━━━ Material shown

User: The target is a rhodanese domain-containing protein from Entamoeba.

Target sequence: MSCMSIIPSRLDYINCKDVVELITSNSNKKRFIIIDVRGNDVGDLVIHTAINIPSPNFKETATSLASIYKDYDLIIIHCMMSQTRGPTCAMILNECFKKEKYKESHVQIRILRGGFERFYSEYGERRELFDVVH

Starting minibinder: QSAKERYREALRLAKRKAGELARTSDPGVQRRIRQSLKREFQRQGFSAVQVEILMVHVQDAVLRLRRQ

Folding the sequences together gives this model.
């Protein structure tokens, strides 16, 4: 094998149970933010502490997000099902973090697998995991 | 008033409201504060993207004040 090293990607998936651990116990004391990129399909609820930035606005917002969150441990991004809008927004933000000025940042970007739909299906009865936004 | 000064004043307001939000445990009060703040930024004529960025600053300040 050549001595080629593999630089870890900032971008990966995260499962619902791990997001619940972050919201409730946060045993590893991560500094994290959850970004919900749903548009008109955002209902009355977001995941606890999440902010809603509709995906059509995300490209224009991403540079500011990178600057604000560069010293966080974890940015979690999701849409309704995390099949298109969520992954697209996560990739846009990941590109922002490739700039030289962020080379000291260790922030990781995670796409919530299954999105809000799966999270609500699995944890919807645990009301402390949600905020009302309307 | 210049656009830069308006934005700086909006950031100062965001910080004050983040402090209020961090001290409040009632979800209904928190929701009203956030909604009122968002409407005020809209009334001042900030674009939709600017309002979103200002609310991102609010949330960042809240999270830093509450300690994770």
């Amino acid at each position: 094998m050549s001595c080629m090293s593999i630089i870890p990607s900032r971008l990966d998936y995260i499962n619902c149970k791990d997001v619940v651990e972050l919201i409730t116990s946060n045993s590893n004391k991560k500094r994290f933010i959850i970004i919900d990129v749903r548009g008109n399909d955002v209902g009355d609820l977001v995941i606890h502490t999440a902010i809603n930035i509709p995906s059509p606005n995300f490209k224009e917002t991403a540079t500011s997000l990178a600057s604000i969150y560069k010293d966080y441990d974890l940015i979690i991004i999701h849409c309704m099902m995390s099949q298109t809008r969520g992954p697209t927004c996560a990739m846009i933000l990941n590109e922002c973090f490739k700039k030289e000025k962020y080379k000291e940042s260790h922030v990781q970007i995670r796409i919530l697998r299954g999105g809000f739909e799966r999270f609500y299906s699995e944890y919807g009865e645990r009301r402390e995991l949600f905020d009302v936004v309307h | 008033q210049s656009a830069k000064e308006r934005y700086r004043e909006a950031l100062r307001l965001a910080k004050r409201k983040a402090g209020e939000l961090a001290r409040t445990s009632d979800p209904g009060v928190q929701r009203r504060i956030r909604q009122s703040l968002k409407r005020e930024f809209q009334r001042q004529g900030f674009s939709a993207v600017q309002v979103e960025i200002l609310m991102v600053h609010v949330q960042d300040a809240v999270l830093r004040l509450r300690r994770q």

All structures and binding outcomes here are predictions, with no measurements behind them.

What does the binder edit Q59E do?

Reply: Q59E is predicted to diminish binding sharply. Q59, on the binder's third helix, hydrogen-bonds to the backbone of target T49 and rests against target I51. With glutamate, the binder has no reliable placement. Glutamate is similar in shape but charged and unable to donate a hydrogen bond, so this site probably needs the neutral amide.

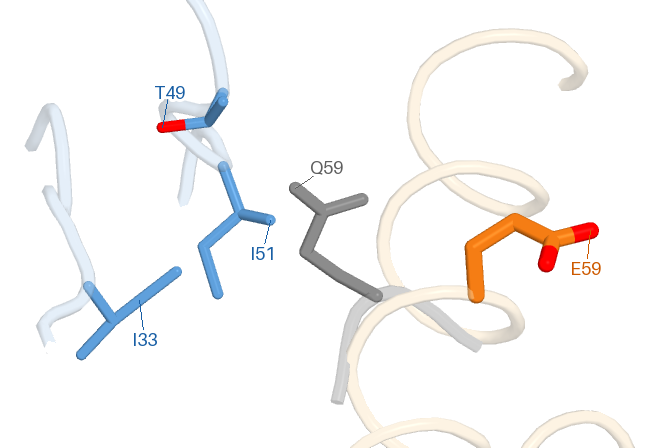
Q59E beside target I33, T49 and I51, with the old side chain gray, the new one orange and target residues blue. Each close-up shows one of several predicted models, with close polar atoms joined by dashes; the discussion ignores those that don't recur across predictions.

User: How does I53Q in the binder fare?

━━━━━━
━━━ Material shown

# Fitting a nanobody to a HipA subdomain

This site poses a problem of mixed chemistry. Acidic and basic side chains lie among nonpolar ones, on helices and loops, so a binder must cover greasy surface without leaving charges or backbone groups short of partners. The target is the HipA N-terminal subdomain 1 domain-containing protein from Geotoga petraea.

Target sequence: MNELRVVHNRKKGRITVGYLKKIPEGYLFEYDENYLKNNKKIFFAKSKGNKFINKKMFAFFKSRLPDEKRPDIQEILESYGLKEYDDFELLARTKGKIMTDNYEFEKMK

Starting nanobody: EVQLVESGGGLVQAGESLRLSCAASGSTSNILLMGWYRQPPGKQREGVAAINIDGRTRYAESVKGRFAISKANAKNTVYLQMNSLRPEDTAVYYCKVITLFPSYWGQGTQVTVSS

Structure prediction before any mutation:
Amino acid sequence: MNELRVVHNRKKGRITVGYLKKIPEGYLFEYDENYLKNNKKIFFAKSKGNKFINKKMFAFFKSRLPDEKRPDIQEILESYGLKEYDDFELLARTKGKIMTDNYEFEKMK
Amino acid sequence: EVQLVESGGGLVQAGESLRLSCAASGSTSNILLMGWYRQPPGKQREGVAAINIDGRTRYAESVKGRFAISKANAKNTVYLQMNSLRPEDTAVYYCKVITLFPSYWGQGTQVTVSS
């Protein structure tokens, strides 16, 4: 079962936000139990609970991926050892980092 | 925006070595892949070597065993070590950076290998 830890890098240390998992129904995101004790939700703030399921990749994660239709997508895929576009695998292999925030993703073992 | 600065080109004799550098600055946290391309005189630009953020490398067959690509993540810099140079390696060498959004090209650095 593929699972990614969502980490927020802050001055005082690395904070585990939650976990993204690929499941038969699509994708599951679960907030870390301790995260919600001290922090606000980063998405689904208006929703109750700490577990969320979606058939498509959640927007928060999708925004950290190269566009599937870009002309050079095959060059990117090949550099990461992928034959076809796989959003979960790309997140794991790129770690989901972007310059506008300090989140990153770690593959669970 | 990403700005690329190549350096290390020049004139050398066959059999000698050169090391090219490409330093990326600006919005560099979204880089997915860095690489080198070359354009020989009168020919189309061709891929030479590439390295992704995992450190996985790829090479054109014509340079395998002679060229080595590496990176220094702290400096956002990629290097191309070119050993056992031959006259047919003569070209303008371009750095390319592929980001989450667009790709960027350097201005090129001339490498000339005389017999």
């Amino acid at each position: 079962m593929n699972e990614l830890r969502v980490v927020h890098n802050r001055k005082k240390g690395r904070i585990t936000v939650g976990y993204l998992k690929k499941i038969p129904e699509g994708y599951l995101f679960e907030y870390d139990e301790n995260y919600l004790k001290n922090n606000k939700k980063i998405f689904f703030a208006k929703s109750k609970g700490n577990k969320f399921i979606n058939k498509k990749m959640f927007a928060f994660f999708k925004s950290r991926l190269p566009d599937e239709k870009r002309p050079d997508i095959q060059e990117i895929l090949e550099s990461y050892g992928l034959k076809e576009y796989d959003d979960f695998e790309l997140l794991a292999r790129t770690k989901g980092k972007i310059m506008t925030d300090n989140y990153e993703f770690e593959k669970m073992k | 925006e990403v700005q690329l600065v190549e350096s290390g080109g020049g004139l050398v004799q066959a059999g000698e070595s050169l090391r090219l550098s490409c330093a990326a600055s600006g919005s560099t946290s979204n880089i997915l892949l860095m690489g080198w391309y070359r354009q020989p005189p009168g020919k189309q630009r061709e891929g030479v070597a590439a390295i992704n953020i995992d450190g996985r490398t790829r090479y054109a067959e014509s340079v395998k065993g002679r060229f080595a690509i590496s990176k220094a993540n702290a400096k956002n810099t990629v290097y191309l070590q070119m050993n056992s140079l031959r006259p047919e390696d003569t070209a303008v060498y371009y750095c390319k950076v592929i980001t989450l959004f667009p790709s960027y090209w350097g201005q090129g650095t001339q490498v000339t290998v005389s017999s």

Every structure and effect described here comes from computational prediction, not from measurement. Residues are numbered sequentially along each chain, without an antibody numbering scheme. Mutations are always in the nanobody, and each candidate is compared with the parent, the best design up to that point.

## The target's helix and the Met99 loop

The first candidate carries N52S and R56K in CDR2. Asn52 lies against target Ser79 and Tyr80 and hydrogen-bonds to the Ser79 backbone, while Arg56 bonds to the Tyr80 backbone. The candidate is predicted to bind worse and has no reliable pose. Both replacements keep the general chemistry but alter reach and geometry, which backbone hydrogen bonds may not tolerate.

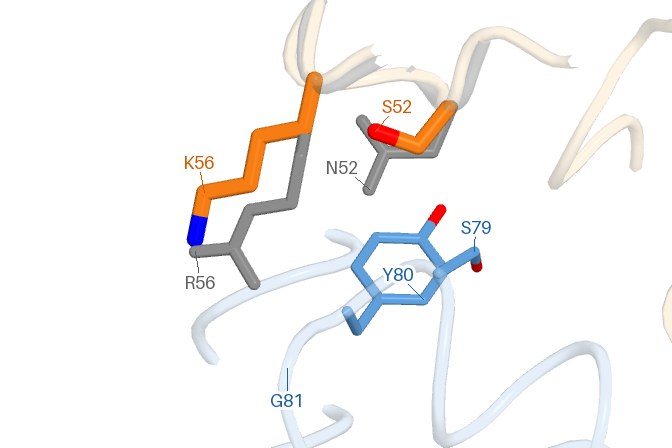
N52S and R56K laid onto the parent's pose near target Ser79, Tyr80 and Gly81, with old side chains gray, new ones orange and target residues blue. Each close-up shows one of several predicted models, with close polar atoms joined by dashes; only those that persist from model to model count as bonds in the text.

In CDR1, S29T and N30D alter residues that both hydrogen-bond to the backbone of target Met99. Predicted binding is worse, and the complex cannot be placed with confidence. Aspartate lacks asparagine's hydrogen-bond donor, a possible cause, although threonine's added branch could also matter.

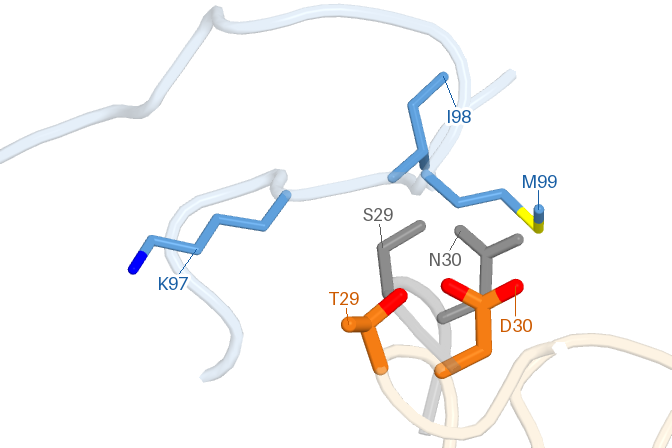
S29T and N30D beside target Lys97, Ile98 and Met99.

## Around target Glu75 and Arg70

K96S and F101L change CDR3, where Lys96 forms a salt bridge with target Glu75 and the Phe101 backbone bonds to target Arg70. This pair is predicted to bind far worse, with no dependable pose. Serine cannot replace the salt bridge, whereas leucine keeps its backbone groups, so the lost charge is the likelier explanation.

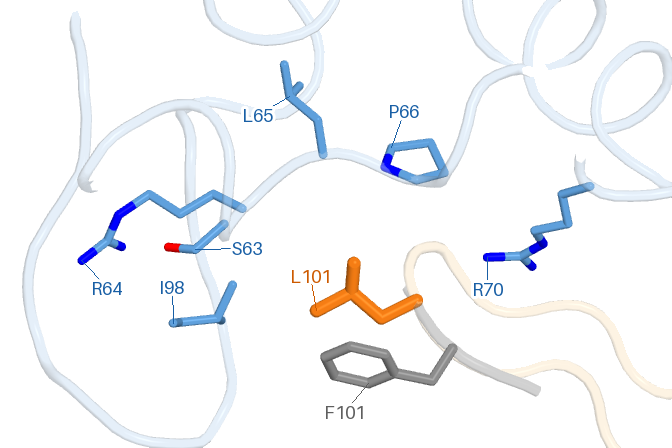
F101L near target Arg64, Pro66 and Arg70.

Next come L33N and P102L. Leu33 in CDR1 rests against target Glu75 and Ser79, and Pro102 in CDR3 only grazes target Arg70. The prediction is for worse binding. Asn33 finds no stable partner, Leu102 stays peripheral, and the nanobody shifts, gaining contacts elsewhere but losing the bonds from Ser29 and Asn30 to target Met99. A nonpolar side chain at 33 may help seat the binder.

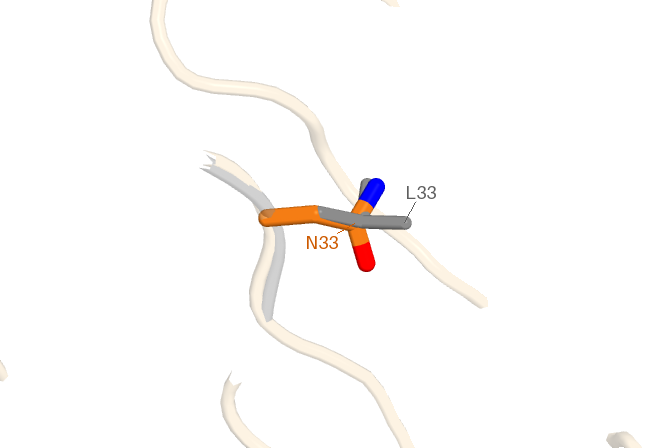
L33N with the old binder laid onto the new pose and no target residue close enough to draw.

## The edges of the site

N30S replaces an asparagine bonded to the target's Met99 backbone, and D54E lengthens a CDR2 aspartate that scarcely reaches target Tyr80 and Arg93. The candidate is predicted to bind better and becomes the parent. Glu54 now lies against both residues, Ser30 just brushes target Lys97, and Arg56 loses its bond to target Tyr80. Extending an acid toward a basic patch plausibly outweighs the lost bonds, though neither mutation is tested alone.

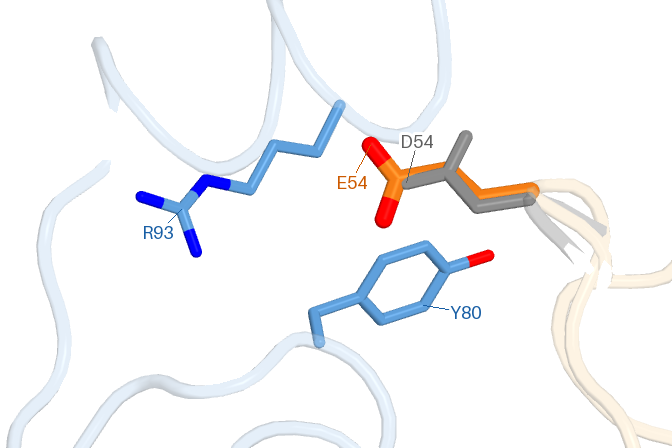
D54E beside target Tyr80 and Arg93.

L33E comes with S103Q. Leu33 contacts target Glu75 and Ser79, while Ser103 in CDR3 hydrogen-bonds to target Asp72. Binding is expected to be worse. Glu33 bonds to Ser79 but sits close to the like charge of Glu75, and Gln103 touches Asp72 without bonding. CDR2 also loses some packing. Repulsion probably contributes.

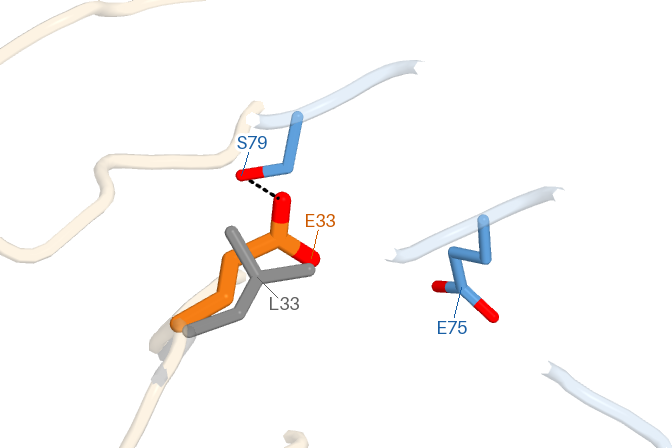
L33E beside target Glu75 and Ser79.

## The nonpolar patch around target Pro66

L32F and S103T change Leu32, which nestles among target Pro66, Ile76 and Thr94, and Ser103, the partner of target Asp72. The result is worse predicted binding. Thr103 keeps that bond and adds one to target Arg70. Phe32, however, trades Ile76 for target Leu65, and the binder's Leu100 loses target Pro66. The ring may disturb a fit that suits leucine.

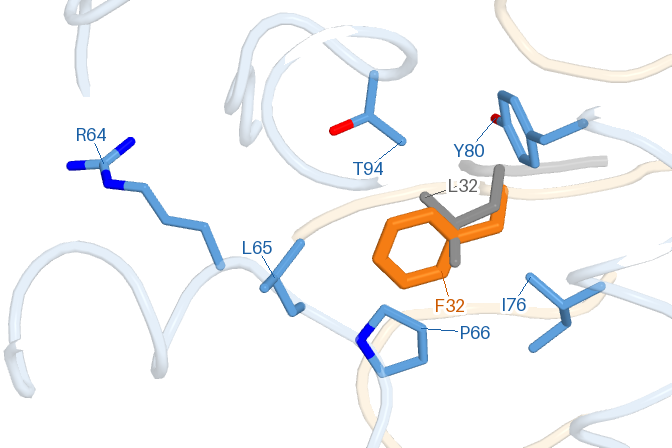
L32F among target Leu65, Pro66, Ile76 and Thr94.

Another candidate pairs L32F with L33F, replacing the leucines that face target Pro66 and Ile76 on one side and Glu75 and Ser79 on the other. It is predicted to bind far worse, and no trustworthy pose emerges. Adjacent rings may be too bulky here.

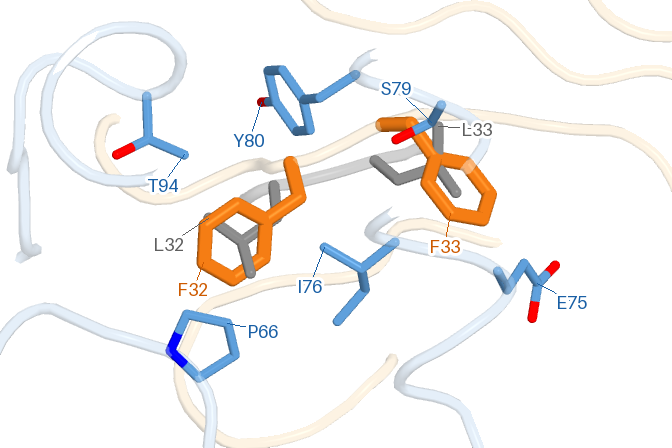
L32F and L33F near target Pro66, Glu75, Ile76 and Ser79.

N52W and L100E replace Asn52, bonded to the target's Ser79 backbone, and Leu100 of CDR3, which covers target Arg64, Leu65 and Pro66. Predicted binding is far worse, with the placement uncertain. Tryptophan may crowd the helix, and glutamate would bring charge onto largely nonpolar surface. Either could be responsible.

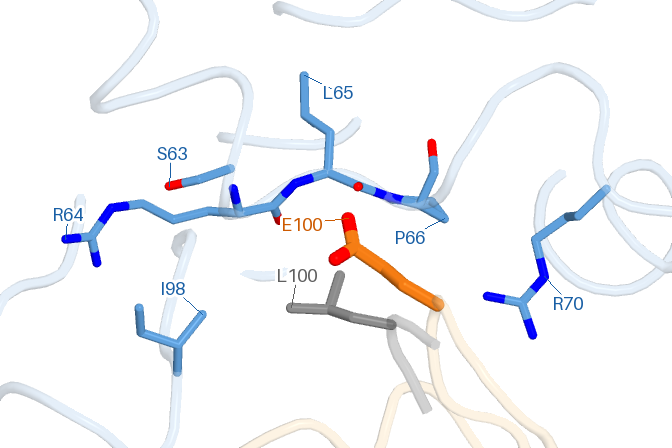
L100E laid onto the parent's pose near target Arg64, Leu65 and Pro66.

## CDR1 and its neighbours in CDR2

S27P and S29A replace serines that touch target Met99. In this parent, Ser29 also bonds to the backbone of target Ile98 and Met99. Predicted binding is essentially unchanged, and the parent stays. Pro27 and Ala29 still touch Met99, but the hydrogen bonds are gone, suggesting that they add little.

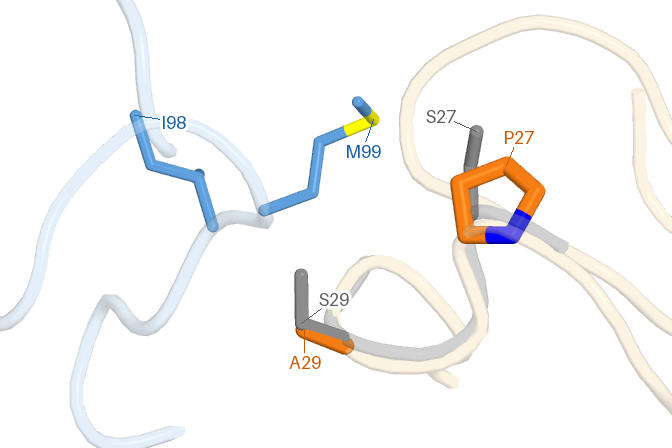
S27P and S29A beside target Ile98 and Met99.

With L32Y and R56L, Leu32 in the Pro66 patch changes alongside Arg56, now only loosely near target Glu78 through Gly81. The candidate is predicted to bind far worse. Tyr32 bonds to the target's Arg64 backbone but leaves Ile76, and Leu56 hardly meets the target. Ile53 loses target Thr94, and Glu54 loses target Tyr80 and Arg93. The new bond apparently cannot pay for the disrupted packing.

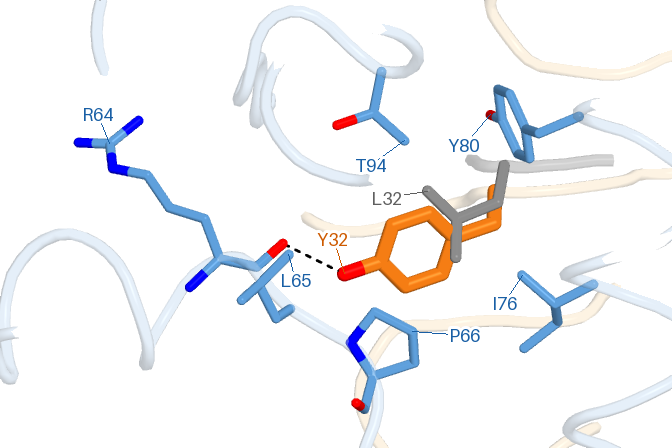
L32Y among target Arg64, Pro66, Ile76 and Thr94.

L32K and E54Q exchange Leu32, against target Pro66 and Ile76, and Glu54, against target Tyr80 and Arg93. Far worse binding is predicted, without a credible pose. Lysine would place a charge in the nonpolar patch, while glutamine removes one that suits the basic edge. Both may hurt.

━━━━━━

Aim of the task —
Leave the pictures out, and transcribe exactly the lines above starting at the one that contains "S29T and N30D beside" and ending at the one that contains "## The edges of the site".

Response to the exercise —
S29T and N30D beside target Lys97, Ile98 and Met99.

## Around target Glu75 and Arg70

K96S and F101L change CDR3, where Lys96 forms a salt bridge with target Glu75 and the Phe101 backbone bonds to target Arg70. This pair is predicted to bind far worse, with no dependable pose. Serine cannot replace the salt bridge, whereas leucine keeps its backbone groups, so the lost charge is the likelier explanation.

F101L near target Arg64, Pro66 and Arg70.

Next come L33N and P102L. Leu33 in CDR1 rests against target Glu75 and Ser79, and Pro102 in CDR3 only grazes target Arg70. The prediction is for worse binding. Asn33 finds no stable partner, Leu102 stays peripheral, and the nanobody shifts, gaining contacts elsewhere but losing the bonds from Ser29 and Asn30 to target Met99. A nonpolar side chain at 33 may help seat the binder.

L33N with the old binder laid onto the new pose and no target residue close enough to draw.

## The edges of the site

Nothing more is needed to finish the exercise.